We had our dessert course at Rutz, the one restaurant on our tour that has been awarded a Michelin star. I’m not a big dessert gal so this was okay, but the place was lovely.
I also managed to find a Jewish deli in Berlin. The Jewish community here is having somewhat of a resurgence and you can’t get more Jewish (NY Jewish) that a thick pastrami on rye sandwich.
Mogg and Melzer is located in a former Jewish Girls’ School. As the thumping bass hip hop music in the backgroundgives away, owners Oskar Melzer and Paul Mogg are former DJs and club owners.
Since we had an apartment with a kitchen…we took advantage of it! So we hosted two dinner parties during our time in Berlin.
Mexican food has started to finally come into Berlin and as Joanna and Eitan said, “Authentic, does not always mean good.” They’ve studied Mexican food and have brought some amazing fresh flour tortilla tacos, caramelized onion and cheese quesadillas, and zippy guacamole to Berlin at their restaurant in Friedrichshain: No Hablo Espanol. Que bueno!
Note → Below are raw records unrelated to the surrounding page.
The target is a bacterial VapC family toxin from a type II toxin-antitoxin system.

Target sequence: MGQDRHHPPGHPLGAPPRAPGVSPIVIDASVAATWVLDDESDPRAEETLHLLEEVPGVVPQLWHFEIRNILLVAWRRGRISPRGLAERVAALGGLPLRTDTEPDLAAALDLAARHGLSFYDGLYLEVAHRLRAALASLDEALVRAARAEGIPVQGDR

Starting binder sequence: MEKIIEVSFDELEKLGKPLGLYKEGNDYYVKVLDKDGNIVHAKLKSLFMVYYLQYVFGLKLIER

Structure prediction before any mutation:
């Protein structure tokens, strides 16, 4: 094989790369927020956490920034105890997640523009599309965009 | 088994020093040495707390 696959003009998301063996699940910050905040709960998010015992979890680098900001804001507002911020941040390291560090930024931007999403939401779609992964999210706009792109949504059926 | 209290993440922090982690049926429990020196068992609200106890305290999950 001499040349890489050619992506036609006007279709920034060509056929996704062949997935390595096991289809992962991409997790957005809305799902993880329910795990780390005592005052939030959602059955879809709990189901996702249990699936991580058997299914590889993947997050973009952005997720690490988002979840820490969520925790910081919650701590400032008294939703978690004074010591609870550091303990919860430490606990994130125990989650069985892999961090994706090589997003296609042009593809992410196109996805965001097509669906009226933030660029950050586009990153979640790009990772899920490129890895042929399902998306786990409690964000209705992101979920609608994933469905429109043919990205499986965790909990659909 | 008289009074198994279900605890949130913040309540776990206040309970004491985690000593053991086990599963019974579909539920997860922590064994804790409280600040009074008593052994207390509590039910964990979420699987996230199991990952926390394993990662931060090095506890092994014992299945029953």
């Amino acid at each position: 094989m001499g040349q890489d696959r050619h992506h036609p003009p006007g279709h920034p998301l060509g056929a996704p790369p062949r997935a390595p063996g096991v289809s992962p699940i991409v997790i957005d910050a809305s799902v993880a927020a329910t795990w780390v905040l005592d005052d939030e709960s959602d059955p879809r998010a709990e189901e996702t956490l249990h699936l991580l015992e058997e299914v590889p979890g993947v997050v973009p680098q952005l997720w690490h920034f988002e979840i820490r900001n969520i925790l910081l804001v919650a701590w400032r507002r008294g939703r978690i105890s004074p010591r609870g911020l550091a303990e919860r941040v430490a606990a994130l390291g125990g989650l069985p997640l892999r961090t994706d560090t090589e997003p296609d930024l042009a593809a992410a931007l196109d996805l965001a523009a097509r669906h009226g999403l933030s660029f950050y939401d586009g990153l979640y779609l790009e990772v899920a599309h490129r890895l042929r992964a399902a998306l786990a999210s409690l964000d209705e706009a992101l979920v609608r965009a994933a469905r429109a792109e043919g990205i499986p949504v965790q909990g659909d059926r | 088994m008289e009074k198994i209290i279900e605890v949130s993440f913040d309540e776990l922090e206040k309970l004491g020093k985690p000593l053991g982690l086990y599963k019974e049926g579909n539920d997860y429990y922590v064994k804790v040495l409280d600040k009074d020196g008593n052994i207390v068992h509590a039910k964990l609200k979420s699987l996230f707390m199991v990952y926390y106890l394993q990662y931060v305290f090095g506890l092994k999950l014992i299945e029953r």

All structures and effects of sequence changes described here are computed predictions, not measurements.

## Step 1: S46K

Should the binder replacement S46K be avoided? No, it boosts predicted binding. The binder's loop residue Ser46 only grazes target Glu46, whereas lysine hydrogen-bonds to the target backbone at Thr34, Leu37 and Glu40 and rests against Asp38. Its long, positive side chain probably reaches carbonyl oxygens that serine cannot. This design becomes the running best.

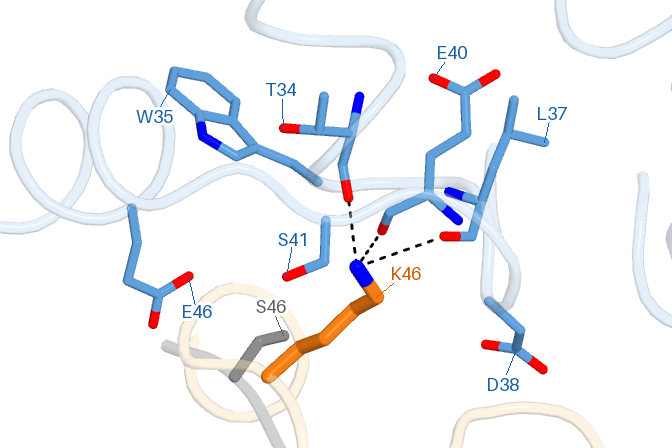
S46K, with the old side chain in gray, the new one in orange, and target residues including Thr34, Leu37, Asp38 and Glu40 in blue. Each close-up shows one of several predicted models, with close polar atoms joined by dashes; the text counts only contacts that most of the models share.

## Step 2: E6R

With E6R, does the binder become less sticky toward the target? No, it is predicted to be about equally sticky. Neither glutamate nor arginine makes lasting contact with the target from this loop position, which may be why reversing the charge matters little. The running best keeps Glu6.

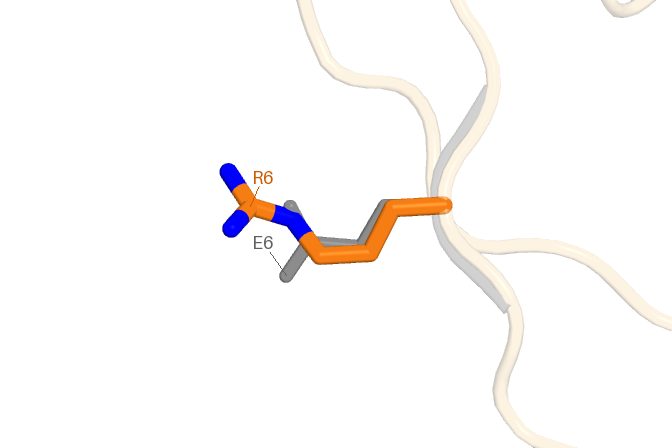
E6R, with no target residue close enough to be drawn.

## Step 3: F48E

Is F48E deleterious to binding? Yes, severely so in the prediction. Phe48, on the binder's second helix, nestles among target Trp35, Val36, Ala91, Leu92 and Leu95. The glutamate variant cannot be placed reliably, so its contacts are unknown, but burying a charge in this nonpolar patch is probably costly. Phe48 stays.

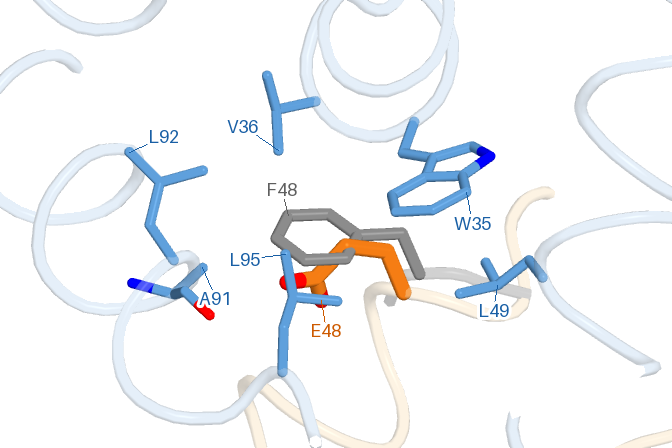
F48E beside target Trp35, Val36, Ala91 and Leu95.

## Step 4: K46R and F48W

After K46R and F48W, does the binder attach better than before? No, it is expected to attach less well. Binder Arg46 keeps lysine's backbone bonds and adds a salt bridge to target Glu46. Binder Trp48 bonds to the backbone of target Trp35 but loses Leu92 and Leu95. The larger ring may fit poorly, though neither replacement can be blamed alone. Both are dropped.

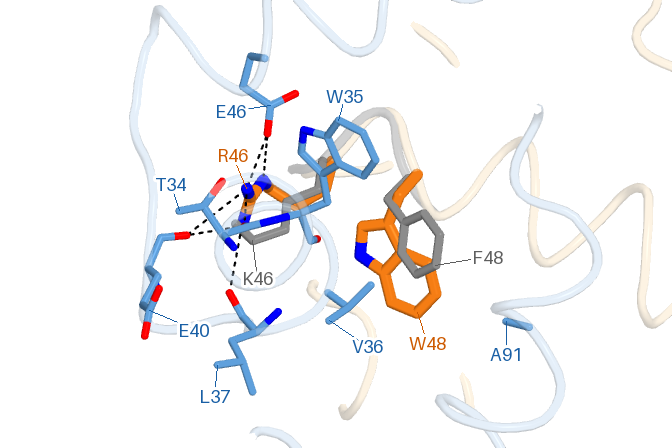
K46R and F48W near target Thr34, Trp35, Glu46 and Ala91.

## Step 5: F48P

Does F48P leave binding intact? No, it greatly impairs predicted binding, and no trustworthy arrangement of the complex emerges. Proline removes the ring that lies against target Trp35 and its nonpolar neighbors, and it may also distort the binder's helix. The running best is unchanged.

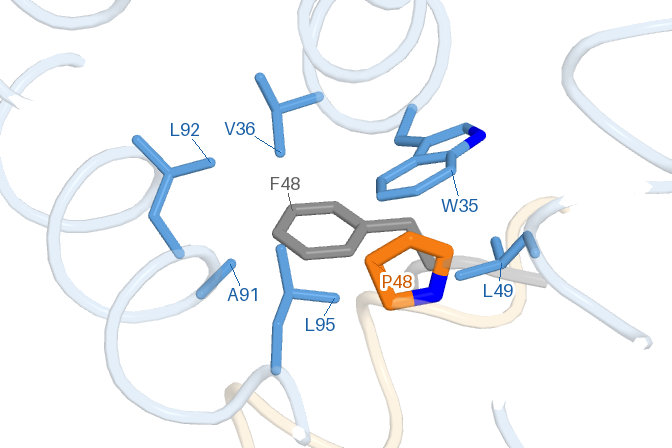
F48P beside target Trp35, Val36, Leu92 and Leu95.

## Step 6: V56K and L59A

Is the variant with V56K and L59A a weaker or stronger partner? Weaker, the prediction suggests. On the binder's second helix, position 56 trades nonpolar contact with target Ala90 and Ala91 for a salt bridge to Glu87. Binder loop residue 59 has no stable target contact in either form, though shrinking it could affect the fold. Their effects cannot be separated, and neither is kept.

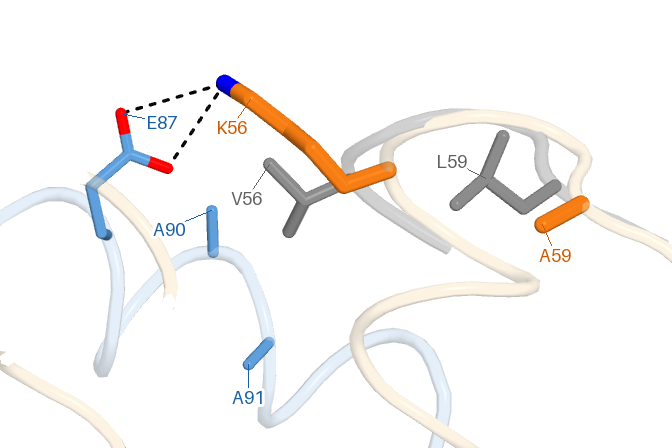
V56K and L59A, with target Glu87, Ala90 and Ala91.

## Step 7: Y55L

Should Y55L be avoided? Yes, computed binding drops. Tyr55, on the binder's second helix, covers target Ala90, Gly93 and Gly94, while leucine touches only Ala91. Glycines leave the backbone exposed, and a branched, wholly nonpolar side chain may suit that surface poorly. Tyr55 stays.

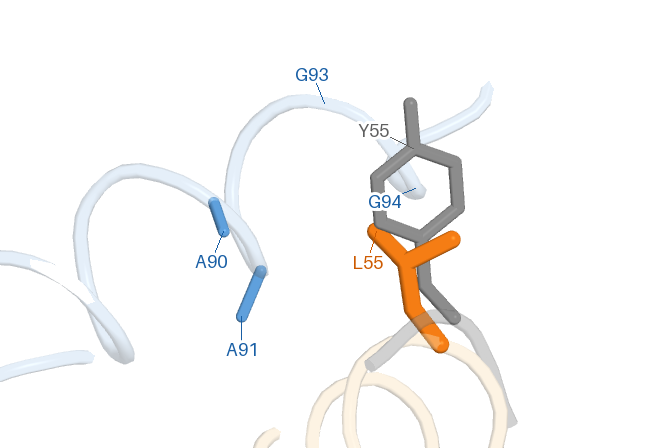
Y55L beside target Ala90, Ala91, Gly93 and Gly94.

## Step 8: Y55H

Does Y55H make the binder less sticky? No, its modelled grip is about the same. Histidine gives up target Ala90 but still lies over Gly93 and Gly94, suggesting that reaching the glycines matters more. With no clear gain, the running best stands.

Our second party had a Mediterranean vibe. Ofir moved to Berlin from Israel and has been sharing is love of what he calls holyland cooking with Berliners.
In fact, he has created the HolyLand Cookbook with some of his delicious recipes. And we washed everything down with some very local beer brewed right in our ‘hood from Hops and Barley just a few blocks away.
Disclosure: During my entire time in Berlin, I was a guest of Go with Oh and Oh-Berlin. I was also a guest of the Goldhahn & Sampson cooking class and Gastro Rallye food tour. As always, my writing and opinions are my own.